1. Use NAFSB’s Influence
The recently developed National Association of Forensic Science Boards represents 44 percent of ANAB accredited providers. That is a huge block.
If NAFSB encourages its members to raise their standards, the ripple effect could push the entire system to improve, just like how California’s strict car emission rules influence the whole auto industry.
2. Restore Rigorous Standards
Many standards were watered down when forensic accreditation programs moved from small companies only providing accreditation for forensic providers to large companies that accredit many different industries. Over time, reviews and checks within forensic labs have been watered down. Gestring calls for reinstating strong administrative and technical reviews, along with requiring each provider to have a technical leader. Someone who is responsible for keeping up with all the changes in their field and making the technical decisions.
3. Build Redundancy in Accreditation
Right now, ANAB, a privately owned company, dominates the forensic accreditation market. Gestring suggests encouraging other accreditation vendors to enter the market.
He also points to the National Voluntary Laboratory Accreditation Program, an accreditation vendor run out of the National Institute of Science & Technology. NIST is an agency of the federal government and NVLAP could easily add a forensic accreditation program. This would add some redundancy, but also stability because the government has an obligation to provide these services while a private company will only do it for as long as it is profitable.
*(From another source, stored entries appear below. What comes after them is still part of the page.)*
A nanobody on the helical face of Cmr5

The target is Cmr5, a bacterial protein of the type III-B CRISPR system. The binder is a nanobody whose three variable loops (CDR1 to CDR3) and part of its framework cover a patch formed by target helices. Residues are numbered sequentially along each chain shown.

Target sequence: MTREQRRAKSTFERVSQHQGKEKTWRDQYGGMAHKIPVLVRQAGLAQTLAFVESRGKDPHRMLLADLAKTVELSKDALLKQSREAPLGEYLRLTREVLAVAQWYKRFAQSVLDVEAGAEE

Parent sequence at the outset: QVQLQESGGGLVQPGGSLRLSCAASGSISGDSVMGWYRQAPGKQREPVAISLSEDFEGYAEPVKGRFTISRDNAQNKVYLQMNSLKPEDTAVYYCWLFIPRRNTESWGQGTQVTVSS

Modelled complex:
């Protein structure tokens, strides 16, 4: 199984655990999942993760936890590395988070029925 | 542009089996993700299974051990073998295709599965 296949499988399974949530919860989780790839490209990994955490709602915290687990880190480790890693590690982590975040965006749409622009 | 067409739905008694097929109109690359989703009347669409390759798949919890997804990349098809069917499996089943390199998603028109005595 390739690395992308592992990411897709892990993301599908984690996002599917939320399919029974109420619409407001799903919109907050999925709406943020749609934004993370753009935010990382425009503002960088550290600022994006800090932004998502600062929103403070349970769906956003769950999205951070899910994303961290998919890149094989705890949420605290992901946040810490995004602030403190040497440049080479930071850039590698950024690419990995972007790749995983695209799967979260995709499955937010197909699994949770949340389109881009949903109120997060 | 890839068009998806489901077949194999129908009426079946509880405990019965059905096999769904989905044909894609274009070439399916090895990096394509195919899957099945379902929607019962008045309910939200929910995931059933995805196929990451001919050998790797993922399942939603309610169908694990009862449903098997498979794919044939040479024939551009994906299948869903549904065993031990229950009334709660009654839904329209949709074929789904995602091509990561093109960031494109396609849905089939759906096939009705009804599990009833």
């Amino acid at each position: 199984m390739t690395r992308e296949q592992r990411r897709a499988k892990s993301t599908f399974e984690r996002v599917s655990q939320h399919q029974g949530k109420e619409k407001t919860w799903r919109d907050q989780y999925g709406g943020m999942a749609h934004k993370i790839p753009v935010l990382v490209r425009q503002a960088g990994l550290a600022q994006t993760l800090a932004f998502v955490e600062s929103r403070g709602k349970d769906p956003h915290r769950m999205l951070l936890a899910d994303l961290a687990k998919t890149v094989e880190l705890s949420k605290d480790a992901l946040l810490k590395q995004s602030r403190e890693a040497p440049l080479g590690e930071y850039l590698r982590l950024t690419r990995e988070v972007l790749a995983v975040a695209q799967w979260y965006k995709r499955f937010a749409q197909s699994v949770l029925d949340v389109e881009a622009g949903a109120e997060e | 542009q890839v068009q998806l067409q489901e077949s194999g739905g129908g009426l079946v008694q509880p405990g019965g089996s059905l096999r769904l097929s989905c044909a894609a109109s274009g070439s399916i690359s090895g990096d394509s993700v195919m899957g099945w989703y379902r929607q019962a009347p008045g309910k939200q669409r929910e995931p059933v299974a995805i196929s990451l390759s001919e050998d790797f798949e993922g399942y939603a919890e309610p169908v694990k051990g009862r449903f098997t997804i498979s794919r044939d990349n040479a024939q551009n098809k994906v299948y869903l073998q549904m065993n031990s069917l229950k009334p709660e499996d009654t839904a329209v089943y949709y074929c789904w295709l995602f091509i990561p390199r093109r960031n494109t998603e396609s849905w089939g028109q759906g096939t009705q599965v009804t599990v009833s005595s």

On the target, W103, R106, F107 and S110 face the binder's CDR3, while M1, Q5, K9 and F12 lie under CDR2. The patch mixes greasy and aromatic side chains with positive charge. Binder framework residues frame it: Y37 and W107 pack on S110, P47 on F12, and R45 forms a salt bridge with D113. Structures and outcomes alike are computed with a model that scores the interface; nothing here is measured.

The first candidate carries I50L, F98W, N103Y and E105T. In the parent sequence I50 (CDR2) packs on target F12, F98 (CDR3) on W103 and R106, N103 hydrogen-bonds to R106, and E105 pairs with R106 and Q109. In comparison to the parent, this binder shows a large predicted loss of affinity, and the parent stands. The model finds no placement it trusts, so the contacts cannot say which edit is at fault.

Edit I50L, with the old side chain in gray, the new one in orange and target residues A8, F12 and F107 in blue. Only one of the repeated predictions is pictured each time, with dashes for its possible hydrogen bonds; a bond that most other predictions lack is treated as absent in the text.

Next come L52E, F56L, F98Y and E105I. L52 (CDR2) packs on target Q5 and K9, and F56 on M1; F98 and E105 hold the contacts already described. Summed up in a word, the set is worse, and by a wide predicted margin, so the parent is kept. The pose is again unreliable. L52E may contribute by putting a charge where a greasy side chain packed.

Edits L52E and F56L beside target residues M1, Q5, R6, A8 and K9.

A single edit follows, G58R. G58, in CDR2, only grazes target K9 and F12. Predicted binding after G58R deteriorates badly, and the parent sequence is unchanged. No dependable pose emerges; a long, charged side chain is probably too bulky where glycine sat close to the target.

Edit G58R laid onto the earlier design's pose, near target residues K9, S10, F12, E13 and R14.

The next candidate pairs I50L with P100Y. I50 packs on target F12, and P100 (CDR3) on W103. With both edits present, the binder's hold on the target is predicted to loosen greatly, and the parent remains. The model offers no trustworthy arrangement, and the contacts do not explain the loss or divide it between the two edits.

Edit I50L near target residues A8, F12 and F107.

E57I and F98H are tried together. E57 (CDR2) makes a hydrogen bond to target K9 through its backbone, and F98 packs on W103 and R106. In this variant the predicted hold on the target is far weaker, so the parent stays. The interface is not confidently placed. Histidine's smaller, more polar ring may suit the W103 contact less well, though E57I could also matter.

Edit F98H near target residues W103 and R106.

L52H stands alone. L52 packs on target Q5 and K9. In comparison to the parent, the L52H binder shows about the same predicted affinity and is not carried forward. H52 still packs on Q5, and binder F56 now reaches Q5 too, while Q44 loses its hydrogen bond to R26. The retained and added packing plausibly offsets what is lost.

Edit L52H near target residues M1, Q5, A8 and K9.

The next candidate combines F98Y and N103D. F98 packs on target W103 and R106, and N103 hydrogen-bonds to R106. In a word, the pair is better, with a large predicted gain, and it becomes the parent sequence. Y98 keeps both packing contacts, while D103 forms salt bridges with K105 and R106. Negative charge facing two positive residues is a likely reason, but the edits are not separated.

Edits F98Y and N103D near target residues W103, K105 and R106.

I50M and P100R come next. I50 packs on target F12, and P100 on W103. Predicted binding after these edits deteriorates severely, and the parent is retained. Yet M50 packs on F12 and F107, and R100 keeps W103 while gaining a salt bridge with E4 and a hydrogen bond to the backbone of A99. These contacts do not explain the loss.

4. Federal Support Without Heavy Regulation
Gestring is not looking for federal regulation of forensic labs. The recent reevaluation of a long-standing legal precedent by the US supreme court essentially closed this door. But Gestring believes that the federal government should have a role in supporting forensic providers. Through supporting the expansion of NVLAP, targeted grant funding opportunities, and better data collection by the Bureau of Justice Statistics, the federal government can work with state and local authorities to increase both the quality of the work forensic providers do and the resilience of the system that they work within.
Why This Matters
Forensic evidence is supposed to round the sharp edges of the criminal justice system. It can tell a story when there are no witnesses that had seen what had happened. It doesn’t get emotional, and it can’t lie.
The first time DNA evidence was used in a criminal case; it exonerated someone before it drew authorities attention to the true perpetrator.
When it is weak, inconsistent or unreliable, it undermines trust, produces errors, and ruins lives.
Gestring’s career has been about building reliability into the system, from reducing lab backlogs to pioneering standards for DNA testing and lab reports.
And now, he is sounding the alarm.
The invisible crisis may not grab headlines like a high-profile trial, but it is just as important. The very foundation of justice depends on it.
Key Takeaway
Brian Gestring’s message is simple but urgent. Forensic science must take responsibility for its own quality.
The field has reformed itself before. In the 1970s, Duayne Dillon’s critique of the FBI lab sparked the creation of ASCLD and ASCLD LAB, which reshaped standards for decades.
The same spirit of self-correction is needed now.
If forensic providers do not address the invisible crisis, the cracks in the system will only widen and public trust may not survive the fallout.

Final Thought
Brian Gestring has spent his career at the crossroads of science, justice, and policy. He has been on the ground at crime scenes, in the lab overseeing DNA programs, in the classroom shaping new scientists, and in boardrooms pushing for reform.
His conclusion is clear.
The responsibility lies with the forensic community itself. Accreditation must mean more. Oversight must be real. Standards must rise.
And while the public may never see this invisible crisis, they will feel its consequences unless the field takes action now.